Czasem dochodzę do wniosku, że niezwykle brakuje ekscentrycznego hrabiego, który ryknąłby na luminarzy naszej polityki z wezwaniem do solidniejszej lektury i większej dbałości o słowo mówione. Króluje bowiem gminna wyobraźnia i pospolite chamstwo w do bólu przewidywalnych dysputach publicznych, które w zasadzie nie stanowią już żadnej okazji do prezentacji poglądów i szczątkowych choćby dyskusji a są jedynie grubym okładaniem się ubłoconymi maczugami, które fundują „dyskutantom” coraz bardziej podli spin doktorzy partii politycznych.

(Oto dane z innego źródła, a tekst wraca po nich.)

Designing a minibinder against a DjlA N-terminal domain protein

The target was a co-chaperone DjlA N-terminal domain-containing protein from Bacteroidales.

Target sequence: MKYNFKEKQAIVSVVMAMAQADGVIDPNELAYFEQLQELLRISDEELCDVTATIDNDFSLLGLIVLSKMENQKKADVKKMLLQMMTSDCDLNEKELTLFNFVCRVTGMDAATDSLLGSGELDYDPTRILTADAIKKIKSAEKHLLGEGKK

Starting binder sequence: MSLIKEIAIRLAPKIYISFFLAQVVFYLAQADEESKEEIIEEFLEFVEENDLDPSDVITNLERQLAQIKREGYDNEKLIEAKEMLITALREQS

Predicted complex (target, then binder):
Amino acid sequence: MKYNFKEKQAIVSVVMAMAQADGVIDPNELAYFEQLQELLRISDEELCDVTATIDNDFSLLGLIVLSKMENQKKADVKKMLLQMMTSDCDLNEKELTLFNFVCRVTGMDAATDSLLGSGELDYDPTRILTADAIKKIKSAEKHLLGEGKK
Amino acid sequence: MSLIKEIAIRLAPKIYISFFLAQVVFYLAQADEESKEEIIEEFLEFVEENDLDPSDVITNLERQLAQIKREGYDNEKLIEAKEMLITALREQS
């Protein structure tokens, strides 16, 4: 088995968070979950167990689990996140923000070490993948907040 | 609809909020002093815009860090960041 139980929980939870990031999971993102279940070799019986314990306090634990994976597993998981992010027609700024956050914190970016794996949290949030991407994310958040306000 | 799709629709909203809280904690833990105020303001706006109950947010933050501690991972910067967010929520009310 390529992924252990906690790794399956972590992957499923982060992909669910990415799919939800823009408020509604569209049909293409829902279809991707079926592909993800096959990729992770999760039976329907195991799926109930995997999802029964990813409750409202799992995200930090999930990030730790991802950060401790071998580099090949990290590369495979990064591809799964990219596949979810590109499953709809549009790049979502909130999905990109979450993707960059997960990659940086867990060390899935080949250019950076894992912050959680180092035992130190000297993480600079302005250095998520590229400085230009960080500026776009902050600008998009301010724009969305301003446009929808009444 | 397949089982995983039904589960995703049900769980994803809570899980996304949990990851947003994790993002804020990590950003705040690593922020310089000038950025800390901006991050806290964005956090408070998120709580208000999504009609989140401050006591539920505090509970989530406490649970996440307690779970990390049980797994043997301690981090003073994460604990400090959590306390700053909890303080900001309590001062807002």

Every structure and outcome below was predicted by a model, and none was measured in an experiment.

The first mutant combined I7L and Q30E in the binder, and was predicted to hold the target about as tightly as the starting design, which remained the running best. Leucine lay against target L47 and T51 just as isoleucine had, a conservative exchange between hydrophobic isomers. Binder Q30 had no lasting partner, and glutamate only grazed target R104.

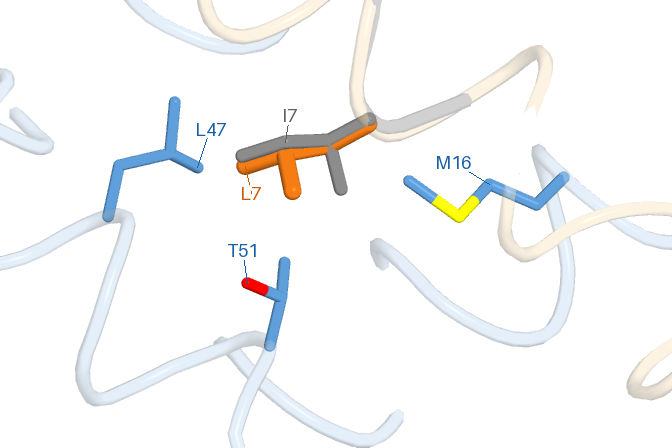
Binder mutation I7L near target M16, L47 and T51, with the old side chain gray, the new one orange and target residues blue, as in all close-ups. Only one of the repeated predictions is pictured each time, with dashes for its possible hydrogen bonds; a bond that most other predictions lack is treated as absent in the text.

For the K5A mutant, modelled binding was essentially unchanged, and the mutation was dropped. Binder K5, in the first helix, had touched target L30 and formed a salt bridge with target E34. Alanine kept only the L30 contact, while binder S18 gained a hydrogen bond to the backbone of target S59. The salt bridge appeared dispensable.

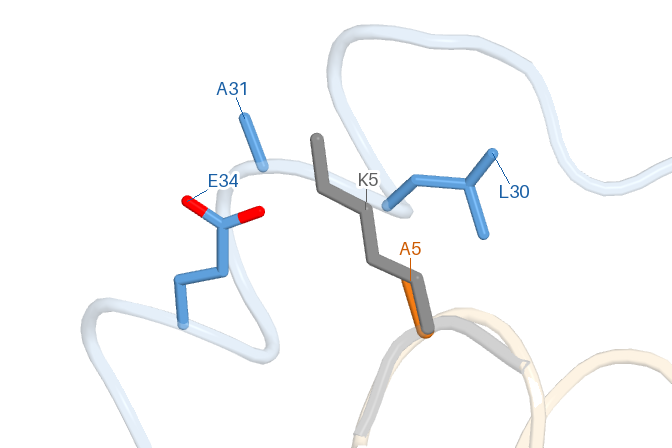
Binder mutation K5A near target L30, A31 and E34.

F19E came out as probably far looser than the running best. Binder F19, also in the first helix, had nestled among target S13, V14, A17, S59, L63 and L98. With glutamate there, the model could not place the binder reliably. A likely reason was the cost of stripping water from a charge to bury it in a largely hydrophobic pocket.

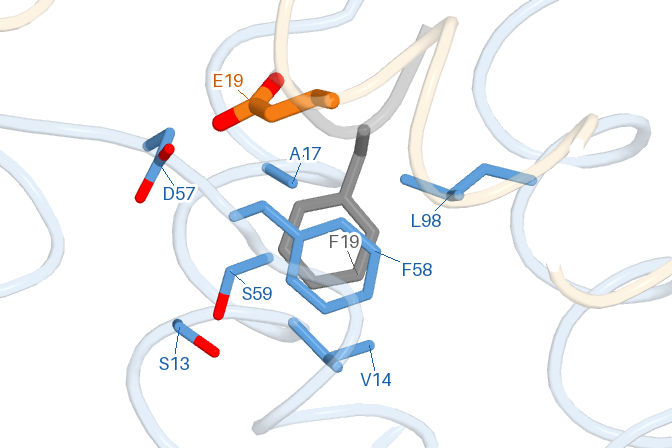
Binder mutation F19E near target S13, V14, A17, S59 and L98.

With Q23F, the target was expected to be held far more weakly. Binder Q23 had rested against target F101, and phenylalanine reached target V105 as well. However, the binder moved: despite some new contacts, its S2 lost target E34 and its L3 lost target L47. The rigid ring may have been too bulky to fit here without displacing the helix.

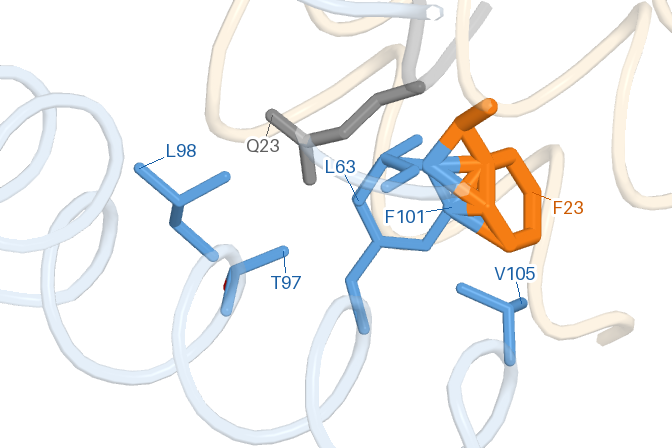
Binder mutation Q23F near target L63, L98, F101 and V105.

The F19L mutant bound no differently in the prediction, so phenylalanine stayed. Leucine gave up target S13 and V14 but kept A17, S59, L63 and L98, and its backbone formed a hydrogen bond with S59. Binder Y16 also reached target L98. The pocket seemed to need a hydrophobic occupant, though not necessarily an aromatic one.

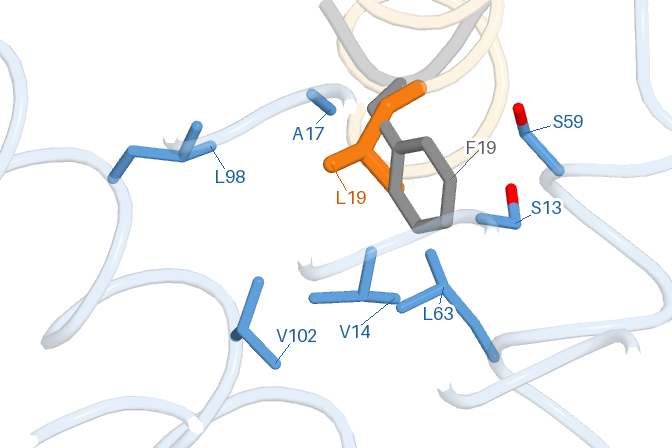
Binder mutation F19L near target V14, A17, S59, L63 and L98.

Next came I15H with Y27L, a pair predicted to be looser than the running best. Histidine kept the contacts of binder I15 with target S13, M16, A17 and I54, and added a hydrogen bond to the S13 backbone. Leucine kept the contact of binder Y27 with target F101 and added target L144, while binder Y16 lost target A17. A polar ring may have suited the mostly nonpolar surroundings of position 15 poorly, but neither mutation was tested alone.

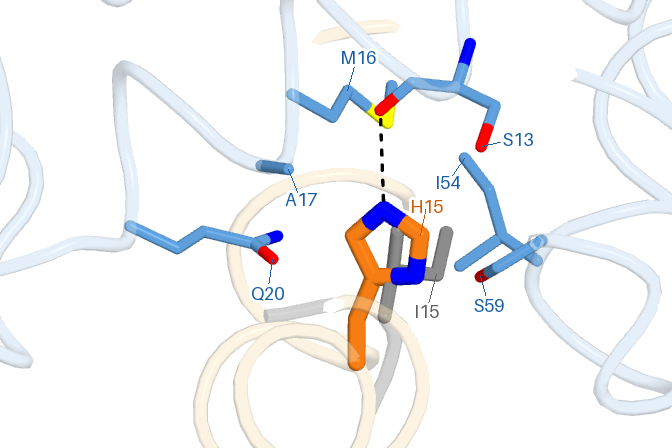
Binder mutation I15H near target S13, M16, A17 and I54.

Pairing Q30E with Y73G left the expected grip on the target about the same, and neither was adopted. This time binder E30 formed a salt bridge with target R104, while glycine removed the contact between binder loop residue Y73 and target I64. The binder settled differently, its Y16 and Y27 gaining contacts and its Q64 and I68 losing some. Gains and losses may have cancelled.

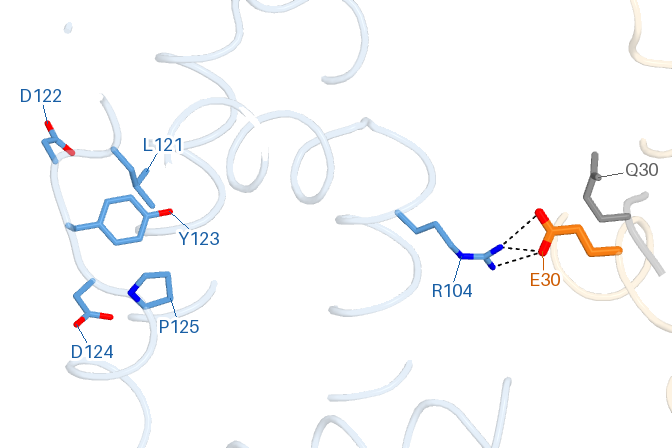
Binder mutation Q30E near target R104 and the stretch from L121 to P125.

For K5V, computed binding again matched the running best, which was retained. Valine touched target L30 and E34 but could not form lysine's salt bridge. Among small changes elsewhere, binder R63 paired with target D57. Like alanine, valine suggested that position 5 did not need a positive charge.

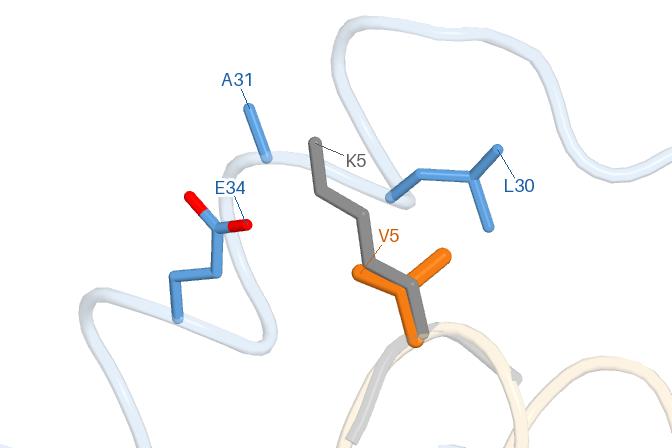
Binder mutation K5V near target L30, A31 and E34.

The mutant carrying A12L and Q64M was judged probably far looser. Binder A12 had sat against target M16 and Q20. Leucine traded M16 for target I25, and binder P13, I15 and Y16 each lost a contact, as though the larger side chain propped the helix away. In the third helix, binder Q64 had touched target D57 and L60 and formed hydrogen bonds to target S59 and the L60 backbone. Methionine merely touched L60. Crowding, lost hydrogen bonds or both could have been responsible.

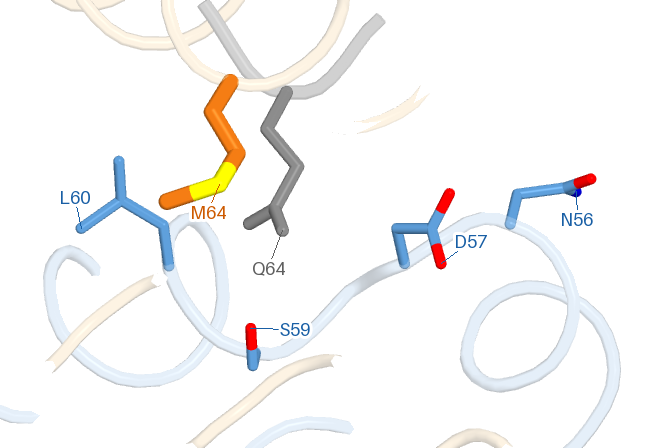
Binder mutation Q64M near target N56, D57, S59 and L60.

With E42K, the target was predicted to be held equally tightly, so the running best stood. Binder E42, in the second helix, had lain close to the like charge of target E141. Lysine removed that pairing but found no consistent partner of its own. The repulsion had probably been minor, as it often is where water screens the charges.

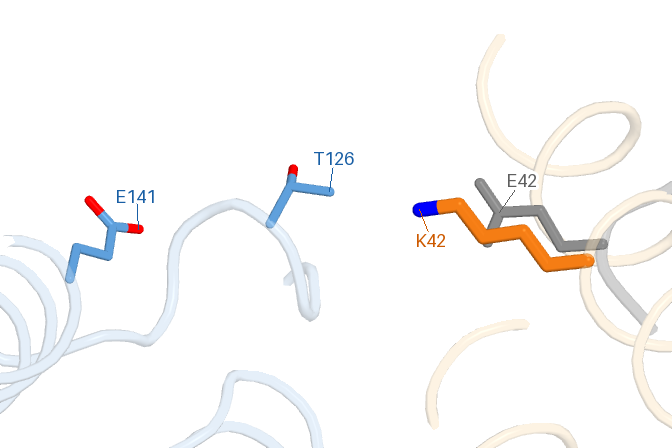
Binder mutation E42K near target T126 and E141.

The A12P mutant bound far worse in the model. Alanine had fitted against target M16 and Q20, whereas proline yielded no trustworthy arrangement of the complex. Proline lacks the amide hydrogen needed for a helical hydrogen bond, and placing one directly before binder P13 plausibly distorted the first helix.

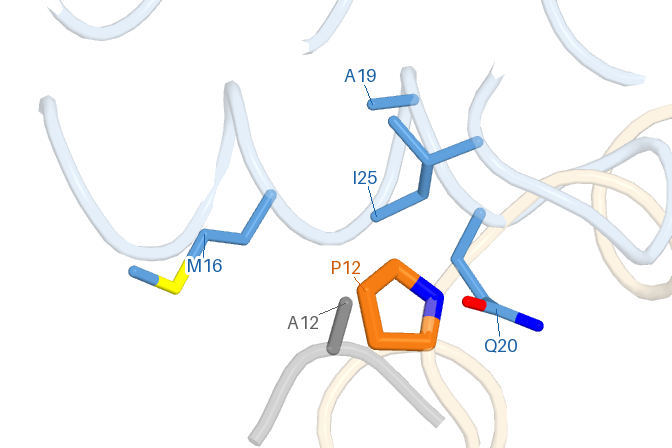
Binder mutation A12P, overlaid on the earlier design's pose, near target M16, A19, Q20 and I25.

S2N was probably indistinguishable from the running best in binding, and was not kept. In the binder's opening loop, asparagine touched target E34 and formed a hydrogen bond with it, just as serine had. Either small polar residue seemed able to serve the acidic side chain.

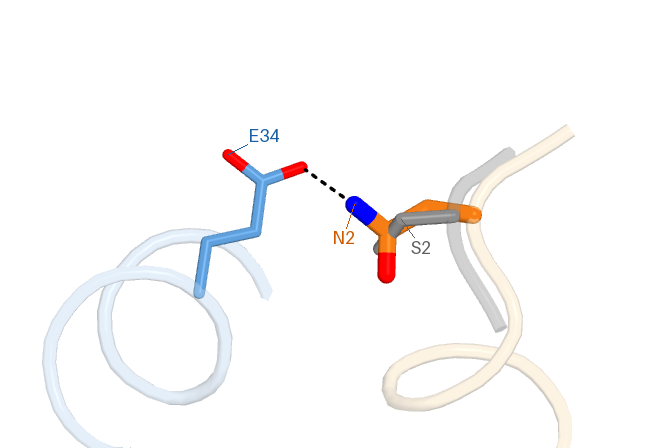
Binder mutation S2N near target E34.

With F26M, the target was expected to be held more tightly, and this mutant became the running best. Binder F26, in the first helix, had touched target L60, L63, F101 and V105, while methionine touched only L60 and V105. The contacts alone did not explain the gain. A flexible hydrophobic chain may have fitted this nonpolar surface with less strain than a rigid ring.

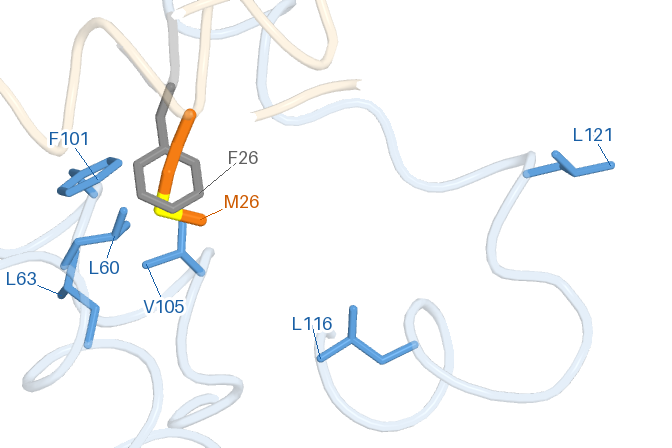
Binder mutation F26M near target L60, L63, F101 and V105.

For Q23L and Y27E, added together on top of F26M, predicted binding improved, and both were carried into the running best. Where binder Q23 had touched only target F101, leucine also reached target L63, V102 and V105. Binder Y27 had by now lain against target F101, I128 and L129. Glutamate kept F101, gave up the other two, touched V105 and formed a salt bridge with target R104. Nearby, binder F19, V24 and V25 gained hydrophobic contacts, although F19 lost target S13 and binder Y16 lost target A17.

Jeżeli jednak nie będziemy reagować na coraz większe schamienie polskiego światka politycznego, to czeka nas karlenie kultury i metaforyka prymitywnej jatki zamiast aspirującej choćby podróby przeciętnego salonu. Język polityków, ich wyobraźnia i szlachetność, szybko spełzają do rynsztoka ukazując pornografię prawdziwych zamierzeń i intencji. Andrzej Celiński kiedyś, chcąc spotwarzyć swoich przeciwników z Porozumienia Centrum, użył dość celnego określenia: „brudni, spoceni, rwący się do władzy”. Nieopatrznie nakreślił – mlaśnięciem swojej niewyszukanej wyobraźni – realistyczny portret własnego środowiska.

To po maluchu!

Schamienie Trzeciej RP poczęło się od słynnego „chlania w Magdalence”, potem intensywnie było kontynuowane przez postaci takie jak alkoholik Jacek Kuroń, który ze wstydliwych przypadłości uczynił swój atut (słynny „termos Kuronia”), było to podlane uciążliwymi filipikami innego abnegata Adam Michnika, który otwarcie wprowadził na salony polityki język knajaków z podmiejskich żulerni. Jego słynne: „odp….się od generała” stało się klasyką michnikowskiego stylu, który zresztą upowszechnił się wśród pokomuszych aspirantow do miana intelektualistów.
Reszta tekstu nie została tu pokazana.